柔止信以为真,登时敛去方才的笑意,脸上变得煞白,“大人您到底得了什么病,怎么会说是绝症呢?能和奴婢说说吗?”
明瑟苦笑道:“大夫说我这种病得很是奇怪,常常会不自觉地要去想一个人,一想到那个人就会六神无主,事情也不能做,有时候想着想着,还会觉得心口疼,大夫说,如果要治好这种病,就必须将那个人从心里挖走,不留丝毫痕迹,可是,我越是想要将那个人挖走,就越是挖不走,看来,这病是治不好了…”
这番话的意思再明显不过了,这就是别人常说的相思病。

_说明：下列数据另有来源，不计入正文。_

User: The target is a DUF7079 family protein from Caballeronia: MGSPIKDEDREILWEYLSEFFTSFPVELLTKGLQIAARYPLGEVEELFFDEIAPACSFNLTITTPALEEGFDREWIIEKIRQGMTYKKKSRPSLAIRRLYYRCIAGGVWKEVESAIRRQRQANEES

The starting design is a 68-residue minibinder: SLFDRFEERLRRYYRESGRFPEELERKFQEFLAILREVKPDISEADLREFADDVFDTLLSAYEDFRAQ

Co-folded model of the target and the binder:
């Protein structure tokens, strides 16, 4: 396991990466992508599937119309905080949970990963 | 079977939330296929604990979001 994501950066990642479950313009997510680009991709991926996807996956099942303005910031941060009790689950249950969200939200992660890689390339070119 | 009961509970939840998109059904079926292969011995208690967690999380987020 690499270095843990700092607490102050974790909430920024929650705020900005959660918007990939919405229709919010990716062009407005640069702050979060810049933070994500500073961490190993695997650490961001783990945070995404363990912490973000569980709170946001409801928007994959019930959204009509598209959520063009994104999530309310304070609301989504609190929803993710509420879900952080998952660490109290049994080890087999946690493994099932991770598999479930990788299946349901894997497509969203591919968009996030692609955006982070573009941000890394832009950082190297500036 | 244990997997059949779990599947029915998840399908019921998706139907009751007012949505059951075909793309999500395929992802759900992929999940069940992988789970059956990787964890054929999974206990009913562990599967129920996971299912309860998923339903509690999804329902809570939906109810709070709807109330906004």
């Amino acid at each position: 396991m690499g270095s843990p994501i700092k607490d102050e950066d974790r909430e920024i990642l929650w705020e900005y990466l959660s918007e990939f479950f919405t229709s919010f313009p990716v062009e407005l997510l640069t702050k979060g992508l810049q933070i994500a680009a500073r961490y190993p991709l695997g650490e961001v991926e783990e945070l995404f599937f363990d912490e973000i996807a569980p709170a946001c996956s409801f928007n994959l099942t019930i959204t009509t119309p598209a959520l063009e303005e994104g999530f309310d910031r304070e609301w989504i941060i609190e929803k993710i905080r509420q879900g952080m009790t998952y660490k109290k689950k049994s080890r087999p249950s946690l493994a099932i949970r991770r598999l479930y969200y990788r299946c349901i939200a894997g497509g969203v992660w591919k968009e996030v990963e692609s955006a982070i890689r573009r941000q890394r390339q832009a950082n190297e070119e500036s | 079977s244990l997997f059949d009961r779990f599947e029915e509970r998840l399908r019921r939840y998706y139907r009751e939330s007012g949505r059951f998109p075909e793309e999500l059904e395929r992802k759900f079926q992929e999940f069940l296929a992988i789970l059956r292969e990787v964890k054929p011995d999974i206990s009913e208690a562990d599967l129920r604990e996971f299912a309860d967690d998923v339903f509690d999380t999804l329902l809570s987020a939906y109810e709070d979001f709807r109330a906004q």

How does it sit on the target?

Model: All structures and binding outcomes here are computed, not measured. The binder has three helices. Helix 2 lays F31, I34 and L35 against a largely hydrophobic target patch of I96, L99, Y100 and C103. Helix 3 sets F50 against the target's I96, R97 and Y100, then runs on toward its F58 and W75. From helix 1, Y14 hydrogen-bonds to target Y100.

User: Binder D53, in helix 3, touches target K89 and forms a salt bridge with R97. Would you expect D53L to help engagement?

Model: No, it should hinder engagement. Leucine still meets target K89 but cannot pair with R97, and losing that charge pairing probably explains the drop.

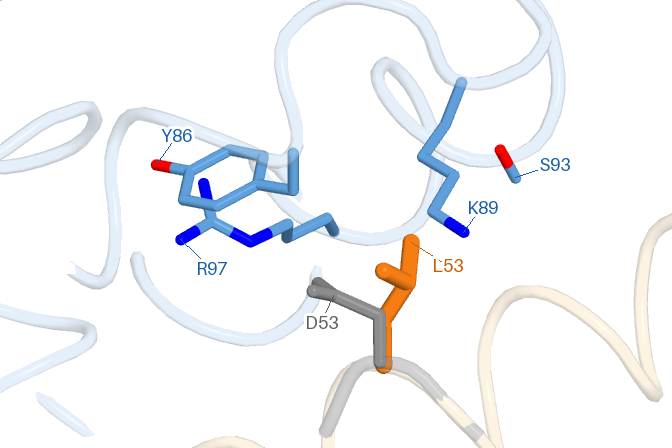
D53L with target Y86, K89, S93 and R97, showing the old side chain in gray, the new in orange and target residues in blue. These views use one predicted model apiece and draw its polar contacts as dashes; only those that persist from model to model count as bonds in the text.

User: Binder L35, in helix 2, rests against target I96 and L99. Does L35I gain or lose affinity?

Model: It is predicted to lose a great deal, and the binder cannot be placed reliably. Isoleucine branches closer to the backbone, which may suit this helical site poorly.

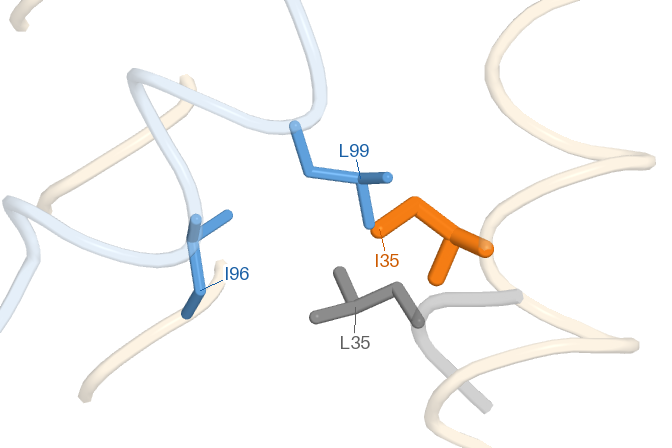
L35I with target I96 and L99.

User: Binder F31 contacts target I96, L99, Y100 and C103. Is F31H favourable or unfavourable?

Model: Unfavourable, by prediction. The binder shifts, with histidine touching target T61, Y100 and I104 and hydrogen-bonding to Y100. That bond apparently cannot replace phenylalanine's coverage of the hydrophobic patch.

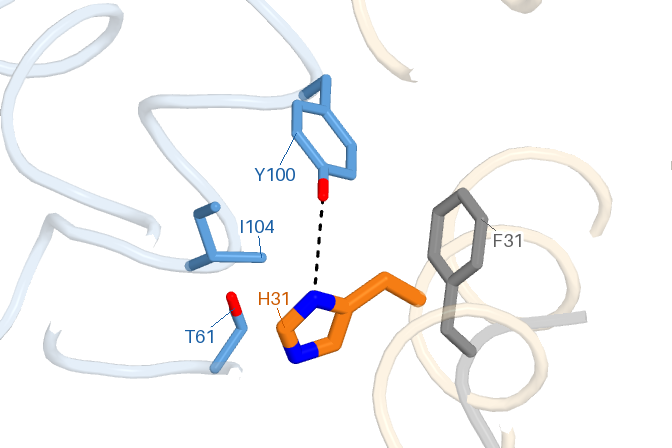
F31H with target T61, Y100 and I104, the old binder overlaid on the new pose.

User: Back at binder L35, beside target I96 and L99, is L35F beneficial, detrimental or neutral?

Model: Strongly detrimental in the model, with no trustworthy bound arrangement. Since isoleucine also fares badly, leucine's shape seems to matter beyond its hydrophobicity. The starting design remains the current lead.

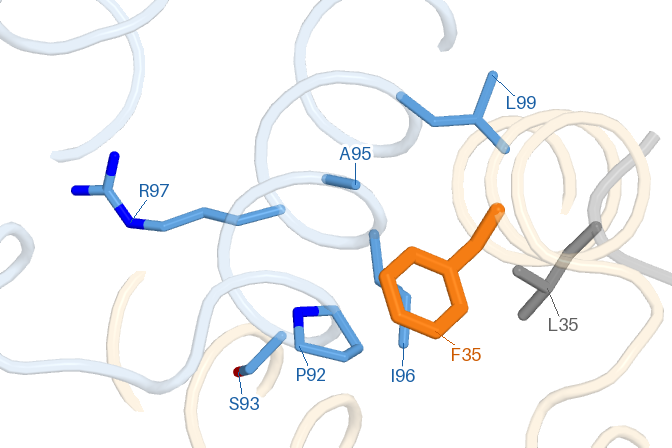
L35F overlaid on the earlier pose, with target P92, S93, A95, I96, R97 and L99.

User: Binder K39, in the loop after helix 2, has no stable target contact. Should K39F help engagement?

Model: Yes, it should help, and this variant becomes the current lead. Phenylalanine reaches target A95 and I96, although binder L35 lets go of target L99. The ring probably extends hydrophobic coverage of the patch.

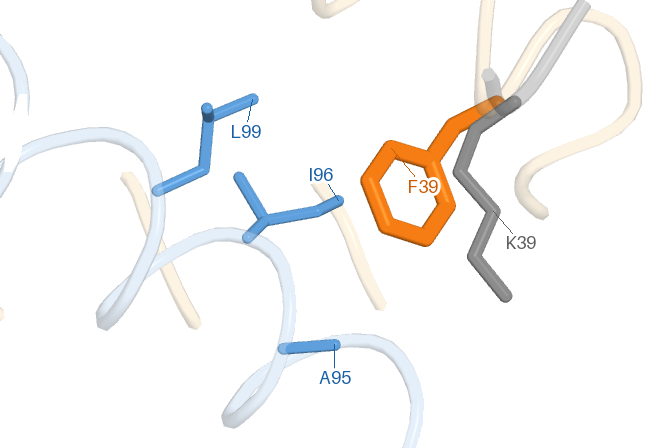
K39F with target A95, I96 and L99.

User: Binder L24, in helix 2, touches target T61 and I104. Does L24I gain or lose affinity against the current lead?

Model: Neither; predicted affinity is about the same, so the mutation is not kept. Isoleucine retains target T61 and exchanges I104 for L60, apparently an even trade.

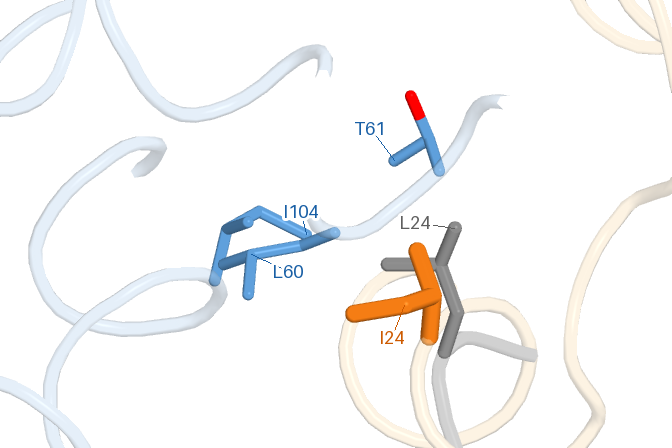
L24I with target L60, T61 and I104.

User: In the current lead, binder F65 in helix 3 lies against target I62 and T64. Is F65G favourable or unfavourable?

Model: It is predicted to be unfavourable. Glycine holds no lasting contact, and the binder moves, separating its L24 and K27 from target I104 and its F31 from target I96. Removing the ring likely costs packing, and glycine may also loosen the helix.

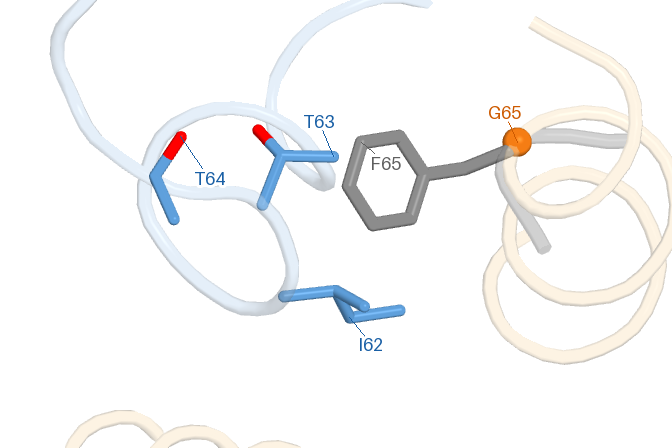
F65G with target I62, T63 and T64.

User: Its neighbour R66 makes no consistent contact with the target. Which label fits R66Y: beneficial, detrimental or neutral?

这位堂堂相国公子在相思谁呢?是哪位公侯小姐,还是绝世佳人?想着想着,忽然,柔止脑海蓦地闪过他和采薇在梅树下倾吐绵绵之意的画面,当时,他应该是对采薇说了些什么,采薇的脸才那么红吧?想到这里,柔止一怔,随即抿了抿嘴角,有些失落地低垂下头,“原来大人你是要我帮忙…”
“帮…忙?”这番回答让明瑟觉得奇怪。
柔止抬起诚挚的双眸,微微一笑:“其实,如果大人这番话直接对那个人说,奴婢想,那个人会比第三者传过去管用得多、开心得多。您说是不是?”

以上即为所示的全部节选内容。